RMT has made it clear that these contracts will not be accepted. They represent a direct assault on negotiated agreements, job value, and fair reward, and every member must stand together to resist them.
Why We Must Act
If we stay silent, they will keep breaking agreements, cutting consultation, and clawing back every entitlement they can.
We have to show clearly and collectively that we are not just disappointed; we are prepared to do something about it.
The company needs to understand that we will not continue to accept being ignored, undermined, and disrespected.
The Reality Behind Their Spin
• Total reported PRP bonuses for Network Rail Executives for the last financial year, funded by the taxpayer and fare payer, totalled £4m which represents total PRP bonus payments of 27 per cent of the £15m total Executive salaries for the 2023/24 financial year.
• 39 executives on £170k–£330k each, with bonuses that can double their salaries
• Average worker productivity: higher than pre-pandemic, yet the company spends less of its budget on staff (38%) than at any time in the last decade.
In short: we do more, they take more.
Our Strategy: Organise, Resist, Win
Network Rail’s strategy is clear. They offer a poor offer based on CPI and, if we want more, we have to sell our conditions. This cannot continue.
So what is our strategy?
We cannot accept a future where:
• We sell off our conditions each year to fund inflation-matching pay.
• We work longer, harder, with worse rosters and feeling more fatigued
• We’re told “no money for pay” while over 100 million is pumped into management.
Our answer must be just as clear:
1. No more imposed “reforms” resist every erosion of T&Cs.
2. Demand RPI+ pay, not pay cuts dressed up as modernisation.
3. End PRP bonuses and reinvest that money in the workforce.
What We’re Fighting For
RMT’s 2026 pay claim demands:
✅ A substantial RPI+ pay rise to repair years of lost earnings.

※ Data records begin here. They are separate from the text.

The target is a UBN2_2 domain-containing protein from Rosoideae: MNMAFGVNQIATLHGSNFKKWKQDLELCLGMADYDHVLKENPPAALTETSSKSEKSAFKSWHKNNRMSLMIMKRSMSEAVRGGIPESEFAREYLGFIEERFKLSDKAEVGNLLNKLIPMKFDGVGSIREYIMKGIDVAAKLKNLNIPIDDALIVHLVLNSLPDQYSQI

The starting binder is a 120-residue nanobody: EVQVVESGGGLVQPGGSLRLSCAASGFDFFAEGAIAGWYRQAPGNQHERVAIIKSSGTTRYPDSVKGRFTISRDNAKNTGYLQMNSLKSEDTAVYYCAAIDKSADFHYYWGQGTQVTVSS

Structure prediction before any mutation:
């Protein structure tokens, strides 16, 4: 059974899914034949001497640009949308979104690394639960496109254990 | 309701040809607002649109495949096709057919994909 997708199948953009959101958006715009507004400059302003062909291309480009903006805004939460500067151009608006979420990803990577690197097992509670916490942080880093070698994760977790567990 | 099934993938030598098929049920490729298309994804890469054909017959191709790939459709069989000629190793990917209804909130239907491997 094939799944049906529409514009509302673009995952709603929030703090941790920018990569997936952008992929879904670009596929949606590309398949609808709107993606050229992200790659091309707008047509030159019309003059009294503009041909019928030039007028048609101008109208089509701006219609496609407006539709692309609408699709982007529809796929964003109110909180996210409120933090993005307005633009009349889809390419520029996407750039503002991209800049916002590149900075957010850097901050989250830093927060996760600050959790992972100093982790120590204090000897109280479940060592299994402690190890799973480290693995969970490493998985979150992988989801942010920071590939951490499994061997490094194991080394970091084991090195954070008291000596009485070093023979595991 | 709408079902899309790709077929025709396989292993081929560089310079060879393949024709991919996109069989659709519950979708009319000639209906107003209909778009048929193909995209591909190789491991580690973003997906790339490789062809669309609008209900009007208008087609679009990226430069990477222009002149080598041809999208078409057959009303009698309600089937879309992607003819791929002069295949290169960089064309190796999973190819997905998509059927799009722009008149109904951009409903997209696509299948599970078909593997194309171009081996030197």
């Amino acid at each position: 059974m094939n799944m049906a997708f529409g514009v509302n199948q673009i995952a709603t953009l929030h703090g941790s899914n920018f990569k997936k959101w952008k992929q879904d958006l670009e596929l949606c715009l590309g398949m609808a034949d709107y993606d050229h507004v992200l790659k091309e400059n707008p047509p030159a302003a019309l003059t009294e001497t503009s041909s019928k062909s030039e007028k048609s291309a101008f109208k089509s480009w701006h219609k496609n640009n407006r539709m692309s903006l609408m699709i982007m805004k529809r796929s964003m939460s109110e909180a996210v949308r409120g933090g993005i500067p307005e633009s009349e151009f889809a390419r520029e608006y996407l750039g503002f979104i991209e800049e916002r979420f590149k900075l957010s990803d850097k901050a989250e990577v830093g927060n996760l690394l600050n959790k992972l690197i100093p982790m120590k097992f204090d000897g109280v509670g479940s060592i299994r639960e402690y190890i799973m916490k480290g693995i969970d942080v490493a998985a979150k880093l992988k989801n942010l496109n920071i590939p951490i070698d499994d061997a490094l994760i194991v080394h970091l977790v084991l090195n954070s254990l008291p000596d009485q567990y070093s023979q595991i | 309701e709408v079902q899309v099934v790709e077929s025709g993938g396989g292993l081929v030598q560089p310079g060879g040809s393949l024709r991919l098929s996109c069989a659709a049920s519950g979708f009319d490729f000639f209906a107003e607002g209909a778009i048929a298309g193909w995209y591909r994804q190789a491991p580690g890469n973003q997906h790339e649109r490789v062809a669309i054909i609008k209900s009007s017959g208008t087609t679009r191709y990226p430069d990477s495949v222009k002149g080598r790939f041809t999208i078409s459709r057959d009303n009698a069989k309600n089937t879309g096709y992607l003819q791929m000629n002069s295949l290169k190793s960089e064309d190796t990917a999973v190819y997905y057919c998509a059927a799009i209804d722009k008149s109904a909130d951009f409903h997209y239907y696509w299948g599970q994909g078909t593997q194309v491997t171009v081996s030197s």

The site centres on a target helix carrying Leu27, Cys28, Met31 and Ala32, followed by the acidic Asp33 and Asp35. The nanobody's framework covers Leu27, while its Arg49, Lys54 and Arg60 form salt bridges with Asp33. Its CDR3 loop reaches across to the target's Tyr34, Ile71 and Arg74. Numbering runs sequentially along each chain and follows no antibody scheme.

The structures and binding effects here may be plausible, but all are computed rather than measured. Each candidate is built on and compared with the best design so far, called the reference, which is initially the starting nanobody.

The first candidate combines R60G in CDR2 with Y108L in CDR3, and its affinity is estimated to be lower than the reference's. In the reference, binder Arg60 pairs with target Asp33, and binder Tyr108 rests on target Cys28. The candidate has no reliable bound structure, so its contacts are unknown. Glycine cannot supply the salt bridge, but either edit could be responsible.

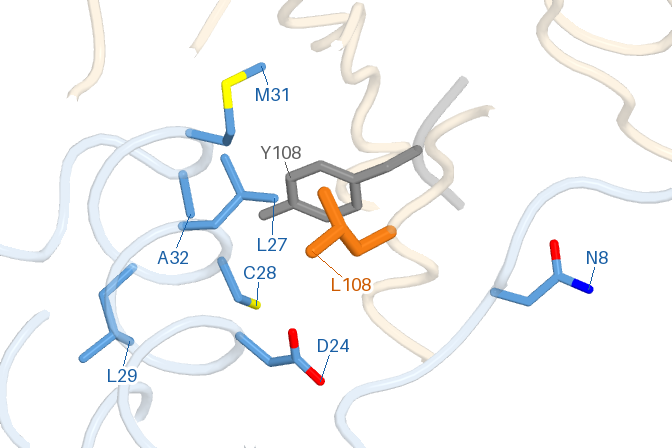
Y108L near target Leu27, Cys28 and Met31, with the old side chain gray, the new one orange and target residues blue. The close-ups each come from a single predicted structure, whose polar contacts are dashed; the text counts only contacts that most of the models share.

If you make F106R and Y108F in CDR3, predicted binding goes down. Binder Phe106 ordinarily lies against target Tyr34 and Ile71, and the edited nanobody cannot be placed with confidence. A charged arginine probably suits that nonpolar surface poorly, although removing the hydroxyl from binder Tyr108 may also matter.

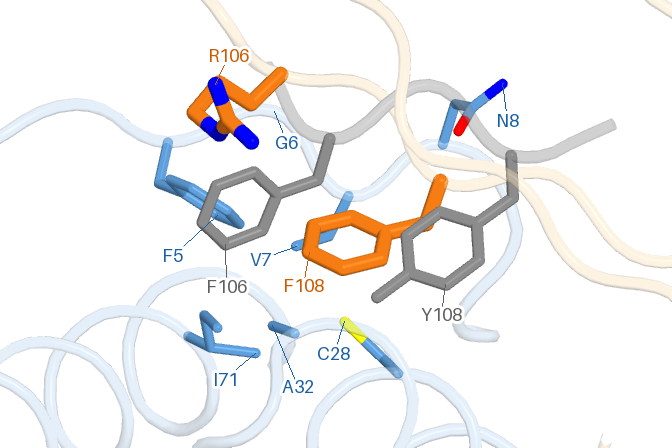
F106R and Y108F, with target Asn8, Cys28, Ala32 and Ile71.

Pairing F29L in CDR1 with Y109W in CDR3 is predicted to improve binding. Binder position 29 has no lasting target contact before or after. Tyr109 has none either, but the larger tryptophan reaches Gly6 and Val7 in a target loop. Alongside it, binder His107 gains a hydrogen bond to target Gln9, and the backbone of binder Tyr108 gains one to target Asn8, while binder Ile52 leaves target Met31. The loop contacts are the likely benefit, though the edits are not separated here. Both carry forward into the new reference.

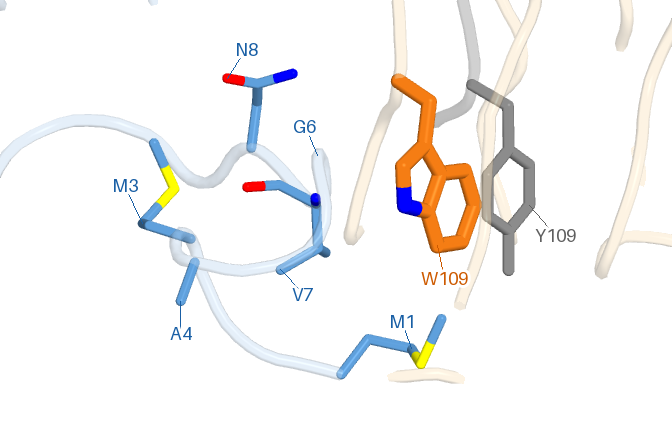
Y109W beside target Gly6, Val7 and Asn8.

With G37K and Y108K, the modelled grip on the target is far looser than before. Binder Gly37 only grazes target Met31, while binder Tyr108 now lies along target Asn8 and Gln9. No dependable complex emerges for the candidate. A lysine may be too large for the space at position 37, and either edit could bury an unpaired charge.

✅ A flat-rate underpin to lift the lowest-paid.

✅ A reduction in the working week with no loss of pay.

✅ Abolition of performance-related bonuses and reinvestment in pay and conditions.

✅ Extension of the No Compulsory Redundancy guarantee through CP7.

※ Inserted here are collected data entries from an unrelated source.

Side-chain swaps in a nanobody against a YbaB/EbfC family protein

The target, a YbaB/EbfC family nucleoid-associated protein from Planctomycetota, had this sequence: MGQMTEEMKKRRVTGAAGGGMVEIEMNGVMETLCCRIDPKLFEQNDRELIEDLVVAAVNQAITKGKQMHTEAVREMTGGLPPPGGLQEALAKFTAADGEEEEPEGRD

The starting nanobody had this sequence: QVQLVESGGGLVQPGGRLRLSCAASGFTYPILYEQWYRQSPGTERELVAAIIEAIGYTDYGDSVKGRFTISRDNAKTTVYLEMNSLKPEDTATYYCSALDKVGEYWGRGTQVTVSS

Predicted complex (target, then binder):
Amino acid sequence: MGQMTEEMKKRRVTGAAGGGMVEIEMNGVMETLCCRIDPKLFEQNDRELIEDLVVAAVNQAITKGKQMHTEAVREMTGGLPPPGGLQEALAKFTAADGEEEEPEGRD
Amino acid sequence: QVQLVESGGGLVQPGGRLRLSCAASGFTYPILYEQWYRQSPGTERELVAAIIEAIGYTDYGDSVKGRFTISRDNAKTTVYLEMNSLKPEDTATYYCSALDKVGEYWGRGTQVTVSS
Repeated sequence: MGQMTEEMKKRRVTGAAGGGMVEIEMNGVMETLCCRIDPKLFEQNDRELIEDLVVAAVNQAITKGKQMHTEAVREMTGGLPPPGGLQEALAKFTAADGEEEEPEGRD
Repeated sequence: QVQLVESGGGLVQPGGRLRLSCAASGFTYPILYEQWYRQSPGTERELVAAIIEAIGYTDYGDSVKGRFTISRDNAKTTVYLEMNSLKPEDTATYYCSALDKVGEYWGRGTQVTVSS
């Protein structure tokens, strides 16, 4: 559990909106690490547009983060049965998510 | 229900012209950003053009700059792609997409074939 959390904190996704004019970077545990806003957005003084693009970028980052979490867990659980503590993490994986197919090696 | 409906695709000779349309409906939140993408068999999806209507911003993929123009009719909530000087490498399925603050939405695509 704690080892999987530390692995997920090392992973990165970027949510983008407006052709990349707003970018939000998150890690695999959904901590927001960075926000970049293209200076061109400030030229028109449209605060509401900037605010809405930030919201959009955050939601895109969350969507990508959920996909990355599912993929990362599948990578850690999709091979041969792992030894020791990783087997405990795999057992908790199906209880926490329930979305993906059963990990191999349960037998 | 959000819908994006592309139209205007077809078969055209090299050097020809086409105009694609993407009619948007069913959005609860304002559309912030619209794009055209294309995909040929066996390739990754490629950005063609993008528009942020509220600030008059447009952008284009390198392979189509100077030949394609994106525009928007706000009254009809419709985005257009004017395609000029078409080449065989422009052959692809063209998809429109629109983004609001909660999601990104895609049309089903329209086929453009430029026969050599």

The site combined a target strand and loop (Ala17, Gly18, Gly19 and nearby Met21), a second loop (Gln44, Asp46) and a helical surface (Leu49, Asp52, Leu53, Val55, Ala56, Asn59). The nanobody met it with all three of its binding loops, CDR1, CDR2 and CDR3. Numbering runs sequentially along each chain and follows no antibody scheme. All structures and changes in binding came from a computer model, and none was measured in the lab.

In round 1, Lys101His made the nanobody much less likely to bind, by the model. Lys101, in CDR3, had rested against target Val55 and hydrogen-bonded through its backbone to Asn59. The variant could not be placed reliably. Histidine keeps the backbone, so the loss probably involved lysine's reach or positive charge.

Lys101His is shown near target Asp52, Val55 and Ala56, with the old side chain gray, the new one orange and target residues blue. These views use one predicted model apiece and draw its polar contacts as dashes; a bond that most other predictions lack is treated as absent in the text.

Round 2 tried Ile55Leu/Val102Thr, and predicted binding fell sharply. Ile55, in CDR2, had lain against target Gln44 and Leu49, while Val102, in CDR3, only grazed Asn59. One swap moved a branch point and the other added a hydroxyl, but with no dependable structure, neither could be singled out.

✅ Fairness, dignity and proper recognition for the people who keep the railway
Sir Andrew Haines admitted, “On performance, we have not been able to shift the dial.”
After seven years, thousands of job cuts and hundreds more managers, that’s the legacy higher pay at the top, worse performance below.
It proves what we’ve said all along: you can’t run a safe, efficient railway by cutting the people who make it work.
The time has come to shift the dial ourselves in our direction.